A flamboyant voice from the back yells " I'm on the wrong side ! "

Why is the rear end of a boat so tough?

It's made of stern stuff.

What happens to a sailor who stands too far aft?

He gets a stern warning.

Why is the rear of a ship so hard to impress?

Cause they only give stern looks of disapproval.

Kids career choice

I asked my son what he wanted to do for a living. He's a smart kid, I thought he wanted to be an engineer or doctor. He told me with a stern face he wanted to be a scarecrow. I didn't get it at first, but then I saw that he is outstanding in that field.

I need to be able to remember this joke when I'm sober in the morning so I'll share it here.

I thought the pirates would throw me overboard when I was caught in bed with the captain's daughter.

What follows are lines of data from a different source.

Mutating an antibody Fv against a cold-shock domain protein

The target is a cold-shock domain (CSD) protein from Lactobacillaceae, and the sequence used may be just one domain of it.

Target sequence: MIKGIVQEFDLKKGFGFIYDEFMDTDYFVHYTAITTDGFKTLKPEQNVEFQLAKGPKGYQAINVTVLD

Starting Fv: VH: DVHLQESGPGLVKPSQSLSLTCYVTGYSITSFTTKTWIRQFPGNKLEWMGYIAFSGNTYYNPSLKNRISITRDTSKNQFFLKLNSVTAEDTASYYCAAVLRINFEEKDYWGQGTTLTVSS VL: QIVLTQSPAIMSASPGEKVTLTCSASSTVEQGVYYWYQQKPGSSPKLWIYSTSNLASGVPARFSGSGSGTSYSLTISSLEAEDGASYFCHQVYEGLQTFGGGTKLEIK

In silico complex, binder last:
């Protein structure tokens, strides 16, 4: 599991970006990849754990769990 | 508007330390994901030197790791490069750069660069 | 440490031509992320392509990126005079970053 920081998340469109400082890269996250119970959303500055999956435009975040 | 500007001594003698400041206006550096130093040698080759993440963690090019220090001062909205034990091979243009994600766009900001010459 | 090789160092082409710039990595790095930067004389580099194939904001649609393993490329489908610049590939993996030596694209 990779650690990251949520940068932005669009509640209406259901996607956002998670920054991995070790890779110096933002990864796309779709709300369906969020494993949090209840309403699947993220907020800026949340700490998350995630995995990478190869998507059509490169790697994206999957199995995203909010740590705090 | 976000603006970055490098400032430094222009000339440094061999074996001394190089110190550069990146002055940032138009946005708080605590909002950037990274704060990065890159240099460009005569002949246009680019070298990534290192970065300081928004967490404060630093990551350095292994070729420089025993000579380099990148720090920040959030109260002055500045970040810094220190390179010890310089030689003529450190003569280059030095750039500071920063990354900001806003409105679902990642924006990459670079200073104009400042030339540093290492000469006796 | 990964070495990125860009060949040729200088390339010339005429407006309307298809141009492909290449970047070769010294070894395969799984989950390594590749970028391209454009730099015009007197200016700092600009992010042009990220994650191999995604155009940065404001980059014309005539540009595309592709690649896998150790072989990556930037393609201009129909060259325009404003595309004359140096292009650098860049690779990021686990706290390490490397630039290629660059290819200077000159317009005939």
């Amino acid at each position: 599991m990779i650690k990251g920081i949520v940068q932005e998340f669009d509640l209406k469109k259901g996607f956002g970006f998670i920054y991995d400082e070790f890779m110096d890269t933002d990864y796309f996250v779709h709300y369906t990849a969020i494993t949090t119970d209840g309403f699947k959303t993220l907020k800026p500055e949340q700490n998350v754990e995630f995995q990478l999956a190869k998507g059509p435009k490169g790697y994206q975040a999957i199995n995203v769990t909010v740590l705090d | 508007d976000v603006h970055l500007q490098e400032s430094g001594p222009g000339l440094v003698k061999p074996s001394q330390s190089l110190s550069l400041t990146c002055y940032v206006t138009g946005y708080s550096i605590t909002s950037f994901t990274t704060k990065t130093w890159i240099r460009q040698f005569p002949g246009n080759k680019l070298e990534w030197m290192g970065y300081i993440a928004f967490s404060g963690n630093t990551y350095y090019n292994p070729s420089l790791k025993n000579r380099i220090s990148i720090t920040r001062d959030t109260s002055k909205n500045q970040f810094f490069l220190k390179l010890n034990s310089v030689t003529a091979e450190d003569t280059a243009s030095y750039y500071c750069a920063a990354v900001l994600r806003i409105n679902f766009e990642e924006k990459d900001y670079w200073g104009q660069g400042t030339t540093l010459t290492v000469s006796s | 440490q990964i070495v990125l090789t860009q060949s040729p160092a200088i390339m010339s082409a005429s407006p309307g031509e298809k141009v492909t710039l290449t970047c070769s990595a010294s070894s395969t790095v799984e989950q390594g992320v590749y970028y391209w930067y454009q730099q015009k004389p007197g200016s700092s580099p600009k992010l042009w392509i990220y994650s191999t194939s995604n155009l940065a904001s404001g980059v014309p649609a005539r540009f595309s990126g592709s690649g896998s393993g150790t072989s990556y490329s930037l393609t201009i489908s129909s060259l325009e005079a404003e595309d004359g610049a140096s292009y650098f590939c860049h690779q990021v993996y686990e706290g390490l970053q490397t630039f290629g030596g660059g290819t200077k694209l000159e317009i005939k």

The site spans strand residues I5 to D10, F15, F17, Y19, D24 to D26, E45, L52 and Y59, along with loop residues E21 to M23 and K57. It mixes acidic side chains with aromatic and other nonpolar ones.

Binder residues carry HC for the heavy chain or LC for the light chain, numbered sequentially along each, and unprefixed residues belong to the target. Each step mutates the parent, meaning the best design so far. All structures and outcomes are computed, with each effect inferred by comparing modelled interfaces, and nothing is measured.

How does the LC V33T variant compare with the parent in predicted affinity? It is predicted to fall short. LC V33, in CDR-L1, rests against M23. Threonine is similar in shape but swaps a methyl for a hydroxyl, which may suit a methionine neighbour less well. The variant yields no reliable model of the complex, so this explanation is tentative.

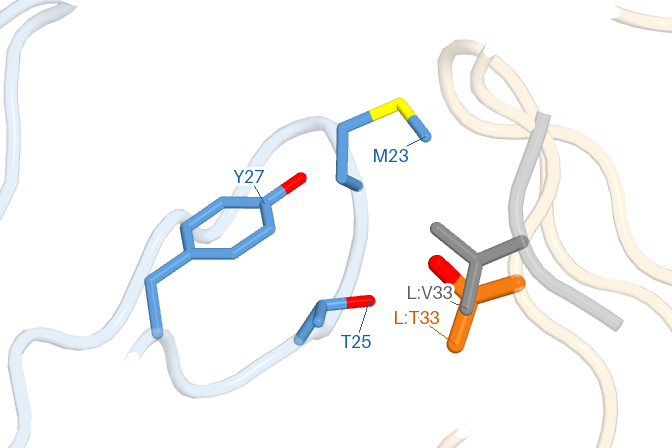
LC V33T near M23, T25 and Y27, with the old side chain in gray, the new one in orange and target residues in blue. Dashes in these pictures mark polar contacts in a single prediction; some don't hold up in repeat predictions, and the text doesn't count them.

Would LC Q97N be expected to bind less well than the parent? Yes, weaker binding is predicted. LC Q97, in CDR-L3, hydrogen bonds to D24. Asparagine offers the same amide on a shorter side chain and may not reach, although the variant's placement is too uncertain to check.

But thankfully they let me off with a stern warning

Happy 65th birthday to Howard Stern

...And happy 20th to his hair, happy 30th to his legs, and happy 10th to his new teeth.

Did you know that Bruce Lee had a very stern, no-nonsense father?

Serious Lee.

[Maybe OC] Did you hear about the man who got arrested for looking at stern clocks?

He was facing some serious time

Why I don't like boats

If no one bows, everyone gets stern.

The thing about boats...

If we don't bow, everyone gets stern.

What do you call a Shock Jock that goes clean?

Showered Stern. I'll see myself out.

Authorities fear 'affluenza' teen may have fled the country, but vow: 'We're going to find you'

... and give you a stern talking-to.

An wizened old Indian chief, with a stern face and feathered headdress, sees a beautiful mermaid and says…

"How."

Just think that there are jokes based on truth that can bring down governments, or jokes which make girl laugh. Many of the stern confident jokes and puns are jokes supposed to be funny, but some can be offensive. When jokes go too far, are mean or racist, we try to silence them and it will be great if you give us feedback every time when a joke become bullying and inappropriate.

We suggest to use only working stern applaud piadas for adults and blagues for friends. Some of the dirty witze and dark jokes are funny, but use them with caution in real life. Try to remember funny jokes you've never heard to tell your friends and will make you laugh.